## EXERCISE DIRECTIONS
Repeat exactly, and only, the lines of the entries below from the one with "The starting design" through the one with "structure tokens, strides", both ends included.

## AVAILABLE RECORDS
★ ★ ★ ★

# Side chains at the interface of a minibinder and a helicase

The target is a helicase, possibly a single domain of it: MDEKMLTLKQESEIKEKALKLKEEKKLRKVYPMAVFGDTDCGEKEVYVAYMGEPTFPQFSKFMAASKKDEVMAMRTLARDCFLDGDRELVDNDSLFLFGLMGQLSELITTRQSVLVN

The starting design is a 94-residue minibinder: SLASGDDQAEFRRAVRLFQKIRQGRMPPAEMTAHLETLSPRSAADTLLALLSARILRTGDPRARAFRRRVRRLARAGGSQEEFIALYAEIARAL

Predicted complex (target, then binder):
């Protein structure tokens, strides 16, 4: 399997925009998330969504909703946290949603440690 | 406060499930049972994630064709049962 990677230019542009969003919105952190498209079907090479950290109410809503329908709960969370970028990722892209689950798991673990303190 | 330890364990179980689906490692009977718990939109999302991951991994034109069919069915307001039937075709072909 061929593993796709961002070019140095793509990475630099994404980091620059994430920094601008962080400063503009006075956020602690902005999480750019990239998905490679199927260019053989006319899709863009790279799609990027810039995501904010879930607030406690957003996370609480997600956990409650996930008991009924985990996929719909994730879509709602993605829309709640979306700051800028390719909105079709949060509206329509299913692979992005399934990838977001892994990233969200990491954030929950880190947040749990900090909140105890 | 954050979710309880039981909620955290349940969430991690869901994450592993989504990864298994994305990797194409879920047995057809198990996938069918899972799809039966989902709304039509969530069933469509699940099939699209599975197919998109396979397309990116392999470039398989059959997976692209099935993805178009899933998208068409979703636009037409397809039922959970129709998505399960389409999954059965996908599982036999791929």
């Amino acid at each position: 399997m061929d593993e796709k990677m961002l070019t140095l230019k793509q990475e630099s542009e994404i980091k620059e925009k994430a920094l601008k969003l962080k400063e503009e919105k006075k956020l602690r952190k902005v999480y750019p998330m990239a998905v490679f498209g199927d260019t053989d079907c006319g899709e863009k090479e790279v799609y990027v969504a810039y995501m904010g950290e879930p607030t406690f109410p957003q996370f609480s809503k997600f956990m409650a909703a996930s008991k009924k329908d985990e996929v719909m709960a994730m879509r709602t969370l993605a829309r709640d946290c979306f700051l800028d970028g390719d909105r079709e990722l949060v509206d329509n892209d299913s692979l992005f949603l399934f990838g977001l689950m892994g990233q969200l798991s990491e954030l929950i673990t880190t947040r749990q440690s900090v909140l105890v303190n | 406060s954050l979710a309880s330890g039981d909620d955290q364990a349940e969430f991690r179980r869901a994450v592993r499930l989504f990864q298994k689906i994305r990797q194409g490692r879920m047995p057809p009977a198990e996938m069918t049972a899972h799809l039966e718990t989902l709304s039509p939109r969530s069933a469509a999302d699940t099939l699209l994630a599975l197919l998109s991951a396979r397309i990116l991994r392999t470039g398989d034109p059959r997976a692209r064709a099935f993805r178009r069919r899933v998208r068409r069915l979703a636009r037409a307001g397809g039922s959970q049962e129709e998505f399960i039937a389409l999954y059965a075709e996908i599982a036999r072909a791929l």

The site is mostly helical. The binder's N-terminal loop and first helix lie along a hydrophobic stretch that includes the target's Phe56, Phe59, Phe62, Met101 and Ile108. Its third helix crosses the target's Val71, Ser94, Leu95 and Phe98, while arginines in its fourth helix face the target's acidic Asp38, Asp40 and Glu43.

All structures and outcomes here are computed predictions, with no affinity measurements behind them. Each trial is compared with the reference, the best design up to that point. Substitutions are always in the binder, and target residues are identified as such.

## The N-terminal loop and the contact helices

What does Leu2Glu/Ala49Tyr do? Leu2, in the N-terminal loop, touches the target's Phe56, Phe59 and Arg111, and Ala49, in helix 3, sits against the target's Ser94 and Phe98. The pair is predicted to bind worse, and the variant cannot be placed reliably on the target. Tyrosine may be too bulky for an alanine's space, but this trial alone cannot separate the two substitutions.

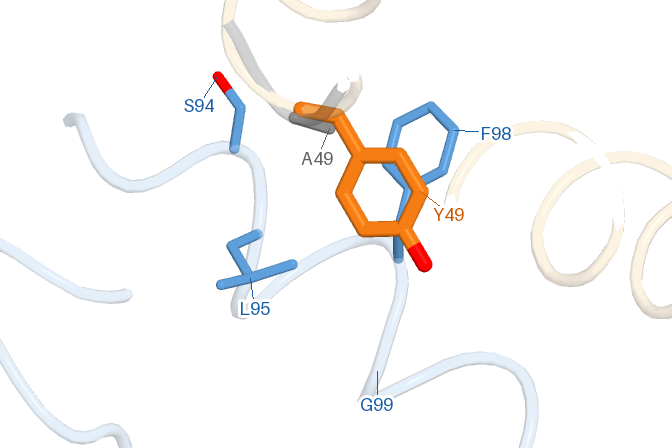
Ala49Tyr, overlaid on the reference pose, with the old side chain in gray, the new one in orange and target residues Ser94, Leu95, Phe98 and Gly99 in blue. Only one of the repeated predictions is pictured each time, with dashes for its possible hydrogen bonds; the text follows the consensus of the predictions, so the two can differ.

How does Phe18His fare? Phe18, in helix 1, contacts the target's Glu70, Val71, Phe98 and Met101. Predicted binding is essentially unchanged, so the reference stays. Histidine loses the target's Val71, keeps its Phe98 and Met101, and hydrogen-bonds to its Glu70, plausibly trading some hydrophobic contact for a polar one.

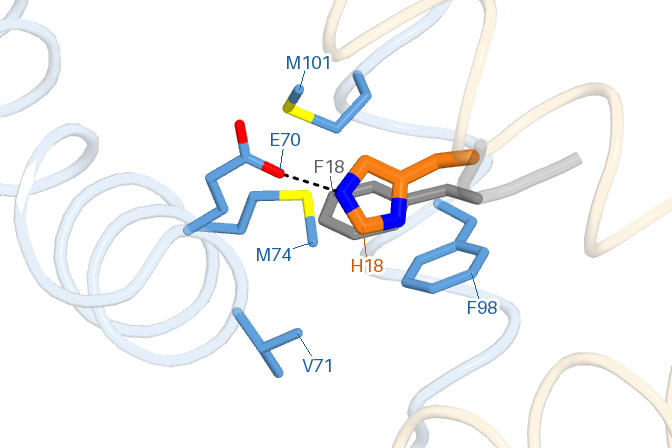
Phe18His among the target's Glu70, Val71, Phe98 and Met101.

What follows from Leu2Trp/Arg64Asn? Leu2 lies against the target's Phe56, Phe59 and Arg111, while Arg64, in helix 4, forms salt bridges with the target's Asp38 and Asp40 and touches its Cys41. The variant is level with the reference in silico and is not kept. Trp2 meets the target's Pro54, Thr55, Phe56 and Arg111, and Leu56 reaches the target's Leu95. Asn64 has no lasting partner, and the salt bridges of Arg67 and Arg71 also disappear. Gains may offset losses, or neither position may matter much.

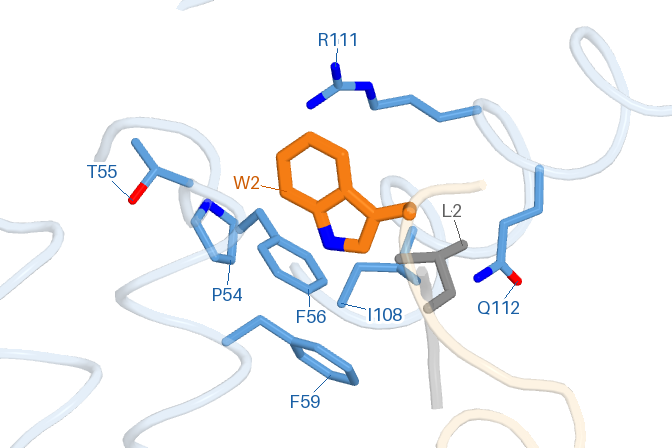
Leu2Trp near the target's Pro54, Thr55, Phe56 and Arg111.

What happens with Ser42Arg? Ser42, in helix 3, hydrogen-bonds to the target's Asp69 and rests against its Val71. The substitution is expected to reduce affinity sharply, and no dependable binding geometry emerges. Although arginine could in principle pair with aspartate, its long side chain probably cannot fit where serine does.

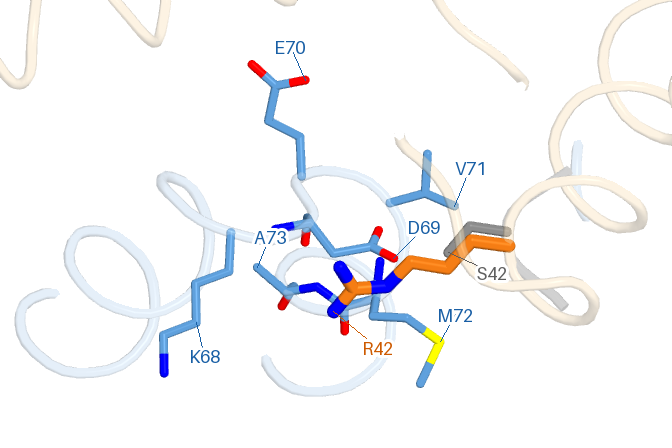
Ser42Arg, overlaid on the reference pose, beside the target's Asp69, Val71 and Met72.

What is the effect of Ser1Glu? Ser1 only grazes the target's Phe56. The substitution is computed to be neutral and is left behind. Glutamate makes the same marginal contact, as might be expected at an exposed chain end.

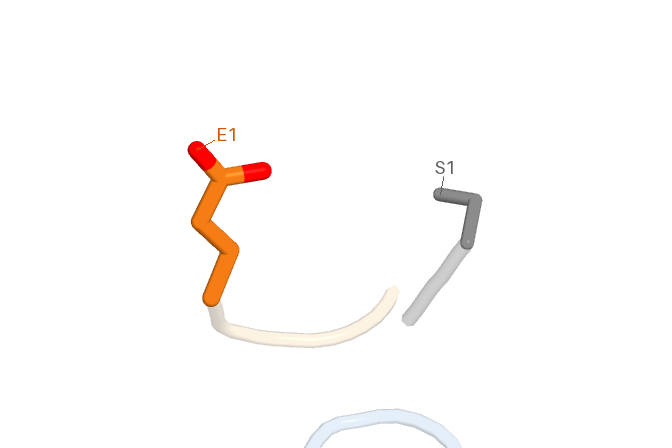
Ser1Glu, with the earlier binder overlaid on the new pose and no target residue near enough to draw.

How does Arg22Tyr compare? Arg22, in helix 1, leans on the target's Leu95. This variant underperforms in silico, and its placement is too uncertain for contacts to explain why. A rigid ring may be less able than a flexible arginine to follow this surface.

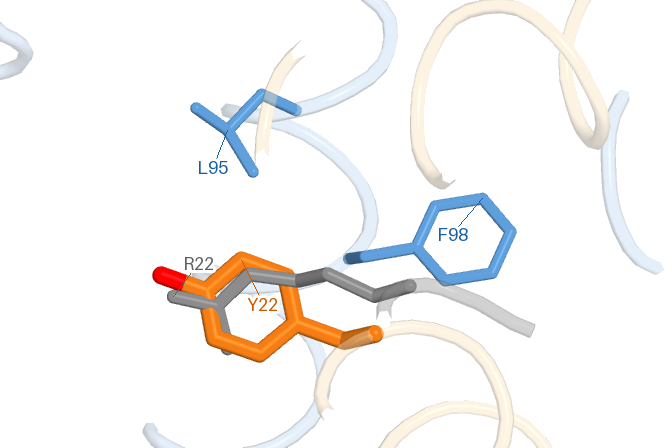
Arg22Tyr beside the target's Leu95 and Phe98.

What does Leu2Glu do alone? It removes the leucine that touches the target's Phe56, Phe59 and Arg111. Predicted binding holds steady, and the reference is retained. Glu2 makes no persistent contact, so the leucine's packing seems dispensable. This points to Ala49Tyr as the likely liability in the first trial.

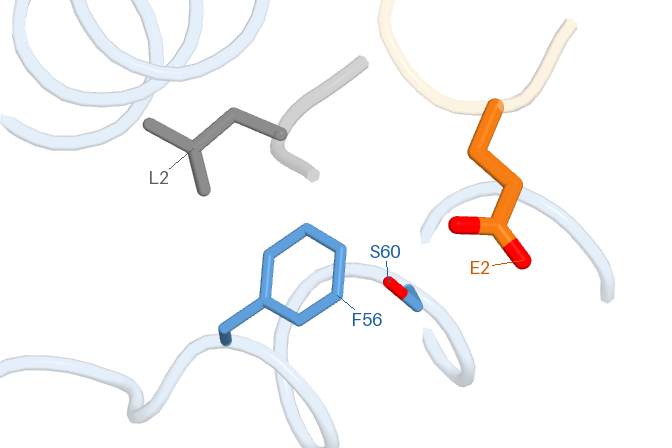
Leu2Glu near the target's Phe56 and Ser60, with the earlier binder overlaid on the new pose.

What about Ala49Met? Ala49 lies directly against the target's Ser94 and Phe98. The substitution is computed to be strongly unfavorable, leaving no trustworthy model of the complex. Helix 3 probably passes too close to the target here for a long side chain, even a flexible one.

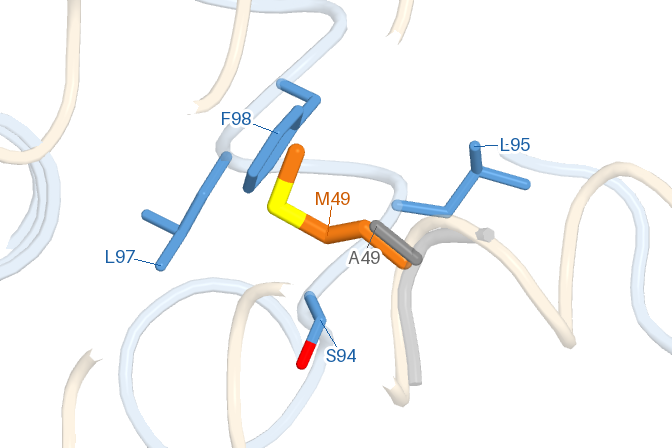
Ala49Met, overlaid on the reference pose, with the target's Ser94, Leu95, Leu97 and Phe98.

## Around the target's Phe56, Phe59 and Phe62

★ ★ ★ ★

## SOLUTION BELOW
The starting design is a 94-residue minibinder: SLASGDDQAEFRRAVRLFQKIRQGRMPPAEMTAHLETLSPRSAADTLLALLSARILRTGDPRARAFRRRVRRLARAGGSQEEFIALYAEIARAL

Predicted complex (target, then binder):
């Protein structure tokens, strides 16, 4: 399997925009998330969504909703946290949603440690 | 406060499930049972994630064709049962 990677230019542009969003919105952190498209079907090479950290109410809503329908709960969370970028990722892209689950798991673990303190 | 330890364990179980689906490692009977718990939109999302991951991994034109069919069915307001039937075709072909 061929593993796709961002070019140095793509990475630099994404980091620059994430920094601008962080400063503009006075956020602690902005999480750019990239998905490679199927260019053989006319899709863009790279799609990027810039995501904010879930607030406690957003996370609480997600956990409650996930008991009924985990996929719909994730879509709602993605829309709640979306700051800028390719909105079709949060509206329509299913692979992005399934990838977001892994990233969200990491954030929950880190947040749990900090909140105890 | 954050979710309880039981909620955290349940969430991690869901994450592993989504990864298994994305990797194409879920047995057809198990996938069918899972799809039966989902709304039509969530069933469509699940099939699209599975197919998109396979397309990116392999470039398989059959997976692209099935993805178009899933998208068409979703636009037409397809039922959970129709998505399960389409999954059965996908599982036999791929």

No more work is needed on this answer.